The amount of wages or salaries, profit, rent, interest and transfer payments from the government (such as unemployment or disability benefits) or from others (for example, gifts) received over a given period such as a year, minus any transfers the individual made to others (including taxes paid to the government).

31
Q

What is economics?

A

The study of how people interact with each other and with their natural surroundings in producing their livelihoods, and how this changes over time.

32
Q

What is GDP per Capita and how is it calculated?

A

The average income of people in a country.

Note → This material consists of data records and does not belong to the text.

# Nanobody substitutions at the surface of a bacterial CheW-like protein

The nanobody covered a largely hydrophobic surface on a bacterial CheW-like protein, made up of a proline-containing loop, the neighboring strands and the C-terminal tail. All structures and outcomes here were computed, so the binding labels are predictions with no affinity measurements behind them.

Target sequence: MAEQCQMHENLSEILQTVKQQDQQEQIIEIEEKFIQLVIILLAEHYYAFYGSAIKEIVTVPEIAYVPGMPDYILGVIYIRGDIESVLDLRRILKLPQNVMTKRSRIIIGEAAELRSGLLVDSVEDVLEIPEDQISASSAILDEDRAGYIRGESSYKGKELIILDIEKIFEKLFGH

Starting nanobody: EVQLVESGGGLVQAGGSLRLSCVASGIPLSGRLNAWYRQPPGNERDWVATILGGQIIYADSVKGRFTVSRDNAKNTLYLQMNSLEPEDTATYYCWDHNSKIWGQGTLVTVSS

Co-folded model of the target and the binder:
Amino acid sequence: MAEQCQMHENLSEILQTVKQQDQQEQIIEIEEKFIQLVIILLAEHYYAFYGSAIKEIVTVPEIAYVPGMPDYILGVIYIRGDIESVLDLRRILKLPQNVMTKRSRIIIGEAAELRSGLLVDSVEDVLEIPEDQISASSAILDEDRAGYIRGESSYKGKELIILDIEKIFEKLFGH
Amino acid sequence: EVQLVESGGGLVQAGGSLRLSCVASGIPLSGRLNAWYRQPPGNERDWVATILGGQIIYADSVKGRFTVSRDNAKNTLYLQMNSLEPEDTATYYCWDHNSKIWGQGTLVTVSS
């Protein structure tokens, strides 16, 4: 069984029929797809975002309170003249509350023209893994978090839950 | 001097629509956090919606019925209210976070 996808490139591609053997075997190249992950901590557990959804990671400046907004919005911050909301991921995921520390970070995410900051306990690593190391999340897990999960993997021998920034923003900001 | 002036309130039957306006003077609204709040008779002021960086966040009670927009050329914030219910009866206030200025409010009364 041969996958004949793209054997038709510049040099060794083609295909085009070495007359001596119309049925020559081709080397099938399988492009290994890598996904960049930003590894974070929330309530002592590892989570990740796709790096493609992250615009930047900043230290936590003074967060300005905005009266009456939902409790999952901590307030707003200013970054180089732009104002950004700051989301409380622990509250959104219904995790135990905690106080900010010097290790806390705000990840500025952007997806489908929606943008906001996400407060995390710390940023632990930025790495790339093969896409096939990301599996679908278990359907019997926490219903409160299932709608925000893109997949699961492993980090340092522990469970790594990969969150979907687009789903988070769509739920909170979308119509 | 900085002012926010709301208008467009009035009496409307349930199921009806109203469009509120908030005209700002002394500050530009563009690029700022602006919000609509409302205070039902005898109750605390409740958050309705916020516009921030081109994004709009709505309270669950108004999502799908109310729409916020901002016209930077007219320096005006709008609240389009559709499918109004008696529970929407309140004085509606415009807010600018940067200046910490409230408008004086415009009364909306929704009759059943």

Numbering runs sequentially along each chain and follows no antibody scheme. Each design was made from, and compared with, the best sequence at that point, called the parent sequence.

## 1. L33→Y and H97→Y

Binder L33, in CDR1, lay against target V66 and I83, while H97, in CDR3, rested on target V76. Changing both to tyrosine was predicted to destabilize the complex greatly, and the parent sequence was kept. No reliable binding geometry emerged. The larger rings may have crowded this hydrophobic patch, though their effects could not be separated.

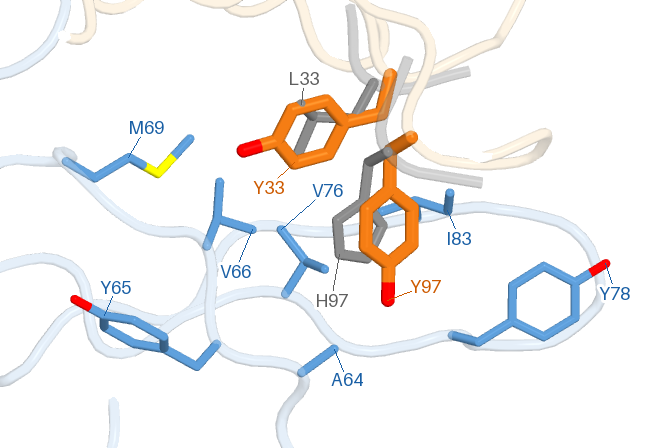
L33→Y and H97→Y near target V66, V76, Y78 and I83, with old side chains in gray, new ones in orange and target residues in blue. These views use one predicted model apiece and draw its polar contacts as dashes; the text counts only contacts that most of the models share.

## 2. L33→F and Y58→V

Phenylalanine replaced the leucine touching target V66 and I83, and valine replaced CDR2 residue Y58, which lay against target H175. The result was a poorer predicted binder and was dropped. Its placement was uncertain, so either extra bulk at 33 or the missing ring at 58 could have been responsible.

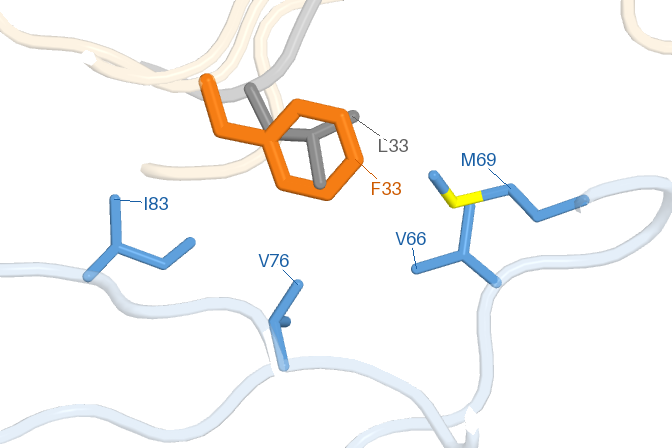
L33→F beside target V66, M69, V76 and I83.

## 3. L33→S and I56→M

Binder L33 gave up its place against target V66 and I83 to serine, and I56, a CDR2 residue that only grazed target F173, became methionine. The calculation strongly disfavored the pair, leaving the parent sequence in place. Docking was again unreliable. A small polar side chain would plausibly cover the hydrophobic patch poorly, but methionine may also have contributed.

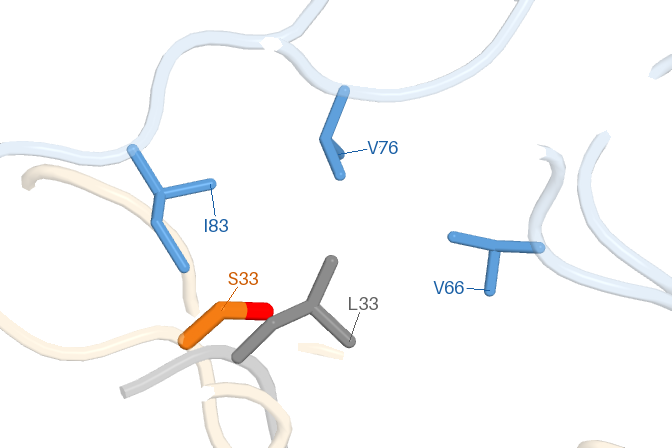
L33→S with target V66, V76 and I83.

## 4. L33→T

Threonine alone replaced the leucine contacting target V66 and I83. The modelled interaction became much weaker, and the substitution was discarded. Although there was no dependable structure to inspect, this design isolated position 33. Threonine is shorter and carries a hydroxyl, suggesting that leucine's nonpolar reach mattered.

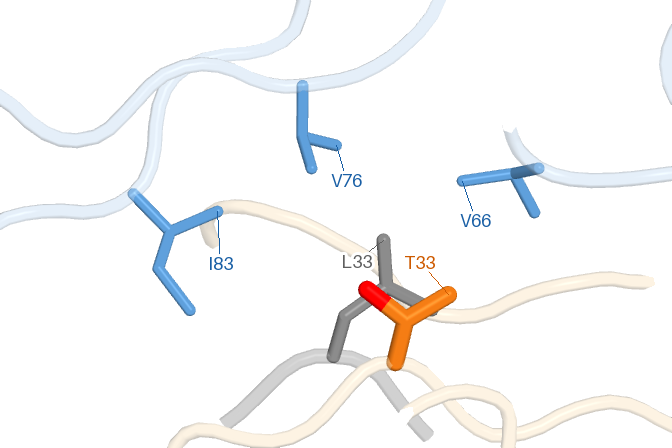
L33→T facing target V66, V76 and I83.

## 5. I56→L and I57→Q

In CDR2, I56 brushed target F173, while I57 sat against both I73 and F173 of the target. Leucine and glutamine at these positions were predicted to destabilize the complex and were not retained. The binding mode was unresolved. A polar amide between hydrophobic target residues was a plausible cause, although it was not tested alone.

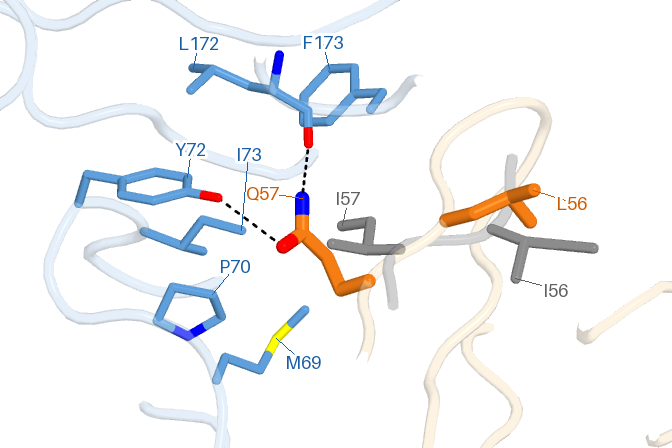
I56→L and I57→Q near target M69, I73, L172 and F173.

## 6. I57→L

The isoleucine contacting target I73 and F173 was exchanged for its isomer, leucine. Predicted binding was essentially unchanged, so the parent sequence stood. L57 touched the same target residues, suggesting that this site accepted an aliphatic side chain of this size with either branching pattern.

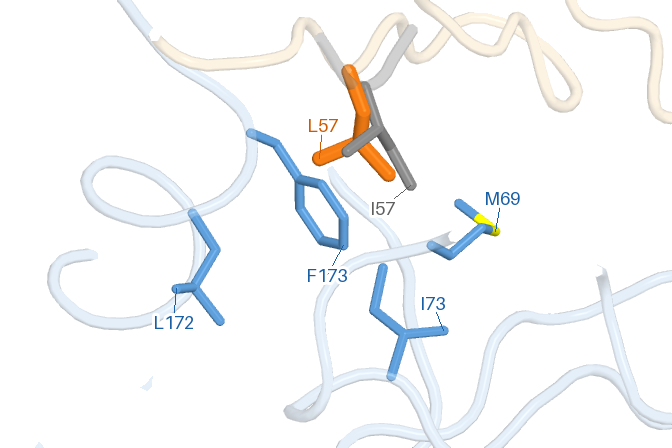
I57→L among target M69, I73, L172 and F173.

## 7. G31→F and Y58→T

Dividing GDP by the population.

33
Q

What is ownership?

A

The right to use and exclude others from the use of something, and the right to sell the thing that is owned.

34
Q

What is real GDP?

A

A measure of the quantity of goods and services purchased.

35
Q

What is technological progress?

A

A change in technology that reduces the amount of resources (labour, machines, land, energy, time) required to produce a given amount of the output.

36
Q

What is technology? (economics)

A

The description of a process using a set of materials and other inputs, including the work of people and machines, to produce an output.

37
Q

What is the capitalist revolution?

A

The emergence in the eighteenth century and eventual global spread of a way of organizing the economy that we now call capitalism.

38
Q

What is the demand side of the labour market?

A

the employers

39
Q

What is the Industrial Revolution?

A

A wave of technological advances and organizational changes starting in Britain in the eighteenth century, which transformed an agrarian and craft-based economy into a commercial and industrial economy.

40
Q

What is the labour market?

A

In this market, employers offer wages to individuals who may agree to work under their direction. Economists say that employers are on the demand side of this market, while employees are on the supply side.

41
Q

What is the supply side of the labour market?

A

the workers

42
Q

What two major changes accompanied the emergence of capitalism (both of which enhanced the productivity of individual workers)?

A

Technology

Specialisation

43
Q

When can capitalism be a dynamic economic system? (when it combines…)

A

Private incentives for cost-reducing innovation: These are derived from market competition and secure private property.
Firms led by those with proven ability to produce goods at low cost.
Public policy supporting these conditions: Public policy also supplies essential goods and services that would not be provided by private firms.
A stable society, biophysical environment and resource base

44
Q

Why do we become better at producing things when we each focus on a limited range of activities? (specialisation)

A

Learning by doing: We acquire skills as we produce things.
Difference in ability: For reasons of skill, or natural surroundings such as the quality of the soil, some people are better at producing some things than others
economies of scale: Producing a large number of units of some good is often more cost-effective than producing a smaller number.